- [EXERCISE INSTRUCTIONS]
Write out the entries below exactly, but only from the line containing "User: Next, a" through the line containing "User: Phe15 on", and without the pictures.

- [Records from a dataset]
------------------------

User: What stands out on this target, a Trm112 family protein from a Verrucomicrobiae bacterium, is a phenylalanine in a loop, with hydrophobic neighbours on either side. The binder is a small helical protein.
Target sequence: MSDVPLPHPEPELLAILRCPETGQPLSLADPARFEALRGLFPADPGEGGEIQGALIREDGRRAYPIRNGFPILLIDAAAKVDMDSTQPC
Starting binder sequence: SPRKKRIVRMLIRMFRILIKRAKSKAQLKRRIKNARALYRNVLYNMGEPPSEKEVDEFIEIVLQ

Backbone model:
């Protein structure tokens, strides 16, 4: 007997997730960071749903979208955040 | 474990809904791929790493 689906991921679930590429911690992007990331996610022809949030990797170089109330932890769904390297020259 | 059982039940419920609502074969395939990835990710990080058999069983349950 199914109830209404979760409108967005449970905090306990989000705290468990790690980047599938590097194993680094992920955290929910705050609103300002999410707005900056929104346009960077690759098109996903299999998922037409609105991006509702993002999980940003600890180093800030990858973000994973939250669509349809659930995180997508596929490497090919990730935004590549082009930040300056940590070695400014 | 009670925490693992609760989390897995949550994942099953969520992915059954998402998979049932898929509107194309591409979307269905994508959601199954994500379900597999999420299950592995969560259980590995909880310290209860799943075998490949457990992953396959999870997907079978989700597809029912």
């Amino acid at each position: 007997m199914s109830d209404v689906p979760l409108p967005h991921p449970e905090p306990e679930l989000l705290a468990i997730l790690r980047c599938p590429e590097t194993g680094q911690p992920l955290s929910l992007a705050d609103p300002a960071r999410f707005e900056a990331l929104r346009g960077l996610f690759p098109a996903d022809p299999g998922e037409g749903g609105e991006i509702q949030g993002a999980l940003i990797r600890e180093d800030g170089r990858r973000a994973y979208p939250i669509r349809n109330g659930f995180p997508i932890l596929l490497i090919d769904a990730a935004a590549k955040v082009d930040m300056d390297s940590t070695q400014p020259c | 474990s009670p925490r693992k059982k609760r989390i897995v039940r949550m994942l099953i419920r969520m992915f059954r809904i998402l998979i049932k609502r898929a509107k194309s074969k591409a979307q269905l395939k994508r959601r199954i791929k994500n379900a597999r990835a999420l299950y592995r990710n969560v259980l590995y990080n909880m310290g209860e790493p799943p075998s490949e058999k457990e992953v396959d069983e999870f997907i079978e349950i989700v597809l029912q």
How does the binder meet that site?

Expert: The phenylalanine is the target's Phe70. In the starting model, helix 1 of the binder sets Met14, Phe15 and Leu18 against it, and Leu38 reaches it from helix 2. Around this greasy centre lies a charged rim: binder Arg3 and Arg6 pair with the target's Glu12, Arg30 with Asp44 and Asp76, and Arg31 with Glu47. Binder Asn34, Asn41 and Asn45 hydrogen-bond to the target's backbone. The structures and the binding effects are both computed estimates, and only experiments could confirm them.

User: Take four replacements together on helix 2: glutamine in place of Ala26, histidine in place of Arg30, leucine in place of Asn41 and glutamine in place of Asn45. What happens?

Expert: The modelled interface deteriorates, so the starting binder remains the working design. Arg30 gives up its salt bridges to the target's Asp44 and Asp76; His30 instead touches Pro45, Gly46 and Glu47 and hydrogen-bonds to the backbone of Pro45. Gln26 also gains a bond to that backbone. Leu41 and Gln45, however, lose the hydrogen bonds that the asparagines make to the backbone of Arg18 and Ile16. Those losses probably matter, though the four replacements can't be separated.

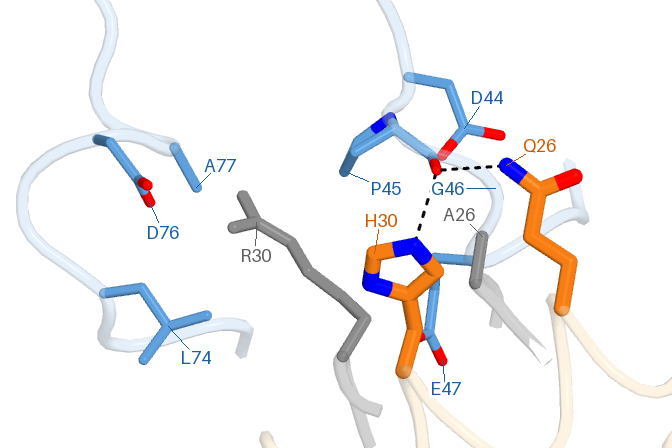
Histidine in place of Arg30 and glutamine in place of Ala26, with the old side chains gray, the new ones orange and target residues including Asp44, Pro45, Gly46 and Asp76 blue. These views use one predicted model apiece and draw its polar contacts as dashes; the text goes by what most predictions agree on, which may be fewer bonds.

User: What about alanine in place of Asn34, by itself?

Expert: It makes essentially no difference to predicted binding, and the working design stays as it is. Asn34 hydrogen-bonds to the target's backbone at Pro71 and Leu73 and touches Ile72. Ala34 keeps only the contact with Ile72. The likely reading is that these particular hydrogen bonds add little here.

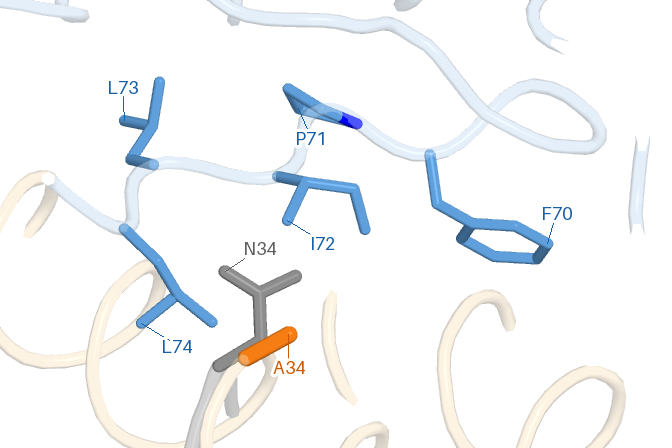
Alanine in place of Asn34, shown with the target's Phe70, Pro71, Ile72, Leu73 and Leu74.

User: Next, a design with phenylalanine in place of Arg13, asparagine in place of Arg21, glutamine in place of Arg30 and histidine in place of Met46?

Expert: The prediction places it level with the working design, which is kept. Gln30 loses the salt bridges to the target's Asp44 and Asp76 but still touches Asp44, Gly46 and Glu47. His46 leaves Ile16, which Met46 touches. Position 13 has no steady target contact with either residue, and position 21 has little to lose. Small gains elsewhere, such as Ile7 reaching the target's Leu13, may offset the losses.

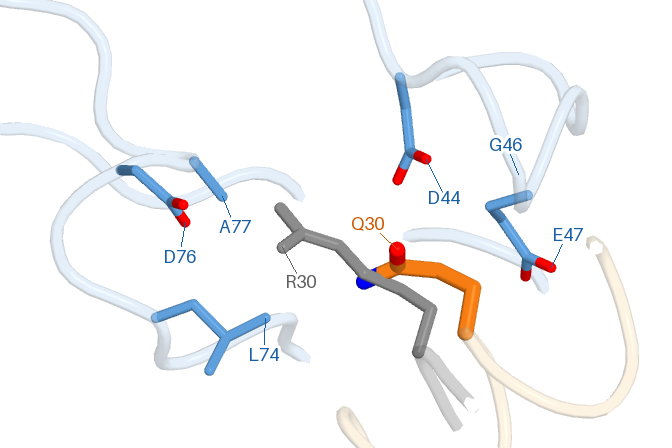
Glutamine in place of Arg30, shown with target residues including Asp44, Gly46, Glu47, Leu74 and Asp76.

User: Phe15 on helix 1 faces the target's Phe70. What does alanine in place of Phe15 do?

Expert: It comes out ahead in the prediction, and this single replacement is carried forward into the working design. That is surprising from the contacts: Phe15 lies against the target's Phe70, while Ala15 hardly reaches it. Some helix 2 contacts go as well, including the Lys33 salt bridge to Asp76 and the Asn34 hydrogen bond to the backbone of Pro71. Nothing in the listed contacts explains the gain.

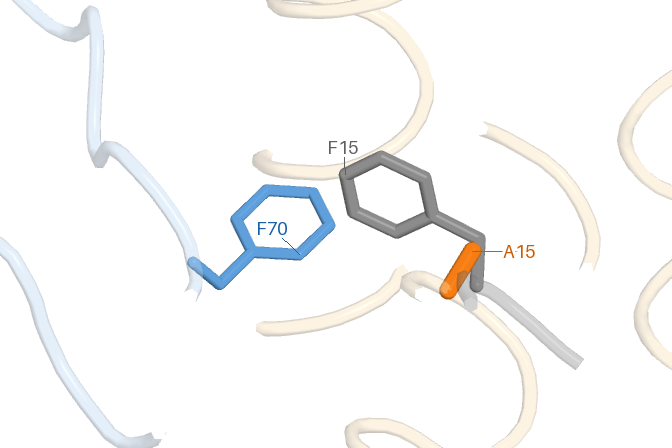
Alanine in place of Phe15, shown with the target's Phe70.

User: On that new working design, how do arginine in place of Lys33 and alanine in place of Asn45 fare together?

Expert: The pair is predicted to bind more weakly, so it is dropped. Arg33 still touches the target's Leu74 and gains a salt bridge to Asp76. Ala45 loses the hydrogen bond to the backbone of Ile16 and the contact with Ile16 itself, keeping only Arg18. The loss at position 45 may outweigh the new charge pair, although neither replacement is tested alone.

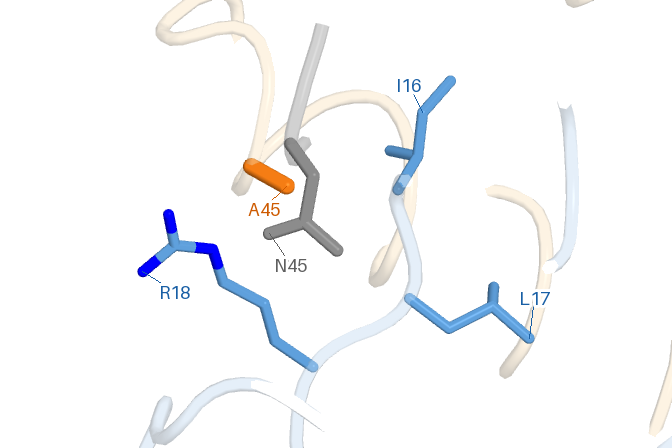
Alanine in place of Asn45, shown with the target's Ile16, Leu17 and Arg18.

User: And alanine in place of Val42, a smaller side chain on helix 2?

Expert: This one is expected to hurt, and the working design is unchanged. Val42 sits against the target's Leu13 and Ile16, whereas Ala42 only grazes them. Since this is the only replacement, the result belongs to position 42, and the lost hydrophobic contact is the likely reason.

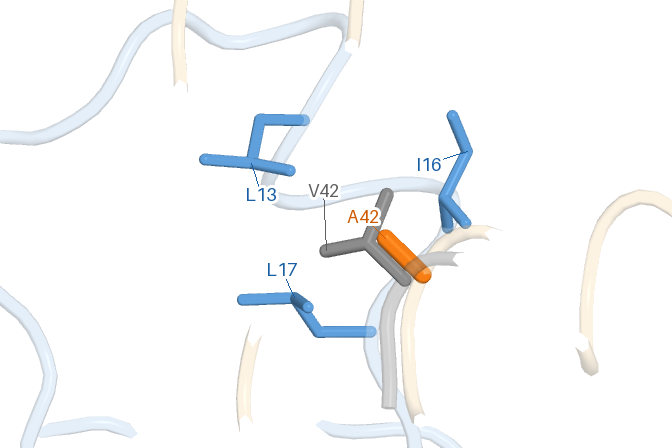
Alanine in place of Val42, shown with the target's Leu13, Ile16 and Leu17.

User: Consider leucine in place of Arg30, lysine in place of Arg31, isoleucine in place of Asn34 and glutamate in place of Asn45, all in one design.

------------------------

- [EXERCISE OUTPUT]
User: Next, a design with phenylalanine in place of Arg13, asparagine in place of Arg21, glutamine in place of Arg30 and histidine in place of Met46?

Expert: The prediction places it level with the working design, which is kept. Gln30 loses the salt bridges to the target's Asp44 and Asp76 but still touches Asp44, Gly46 and Glu47. His46 leaves Ile16, which Met46 touches. Position 13 has no steady target contact with either residue, and position 21 has little to lose. Small gains elsewhere, such as Ile7 reaching the target's Leu13, may offset the losses.

Glutamine in place of Arg30, shown with target residues including Asp44, Gly46, Glu47, Leu74 and Asp76.

User: Phe15 on helix 1 faces the target's Phe70. What does alanine in place of Phe15 do?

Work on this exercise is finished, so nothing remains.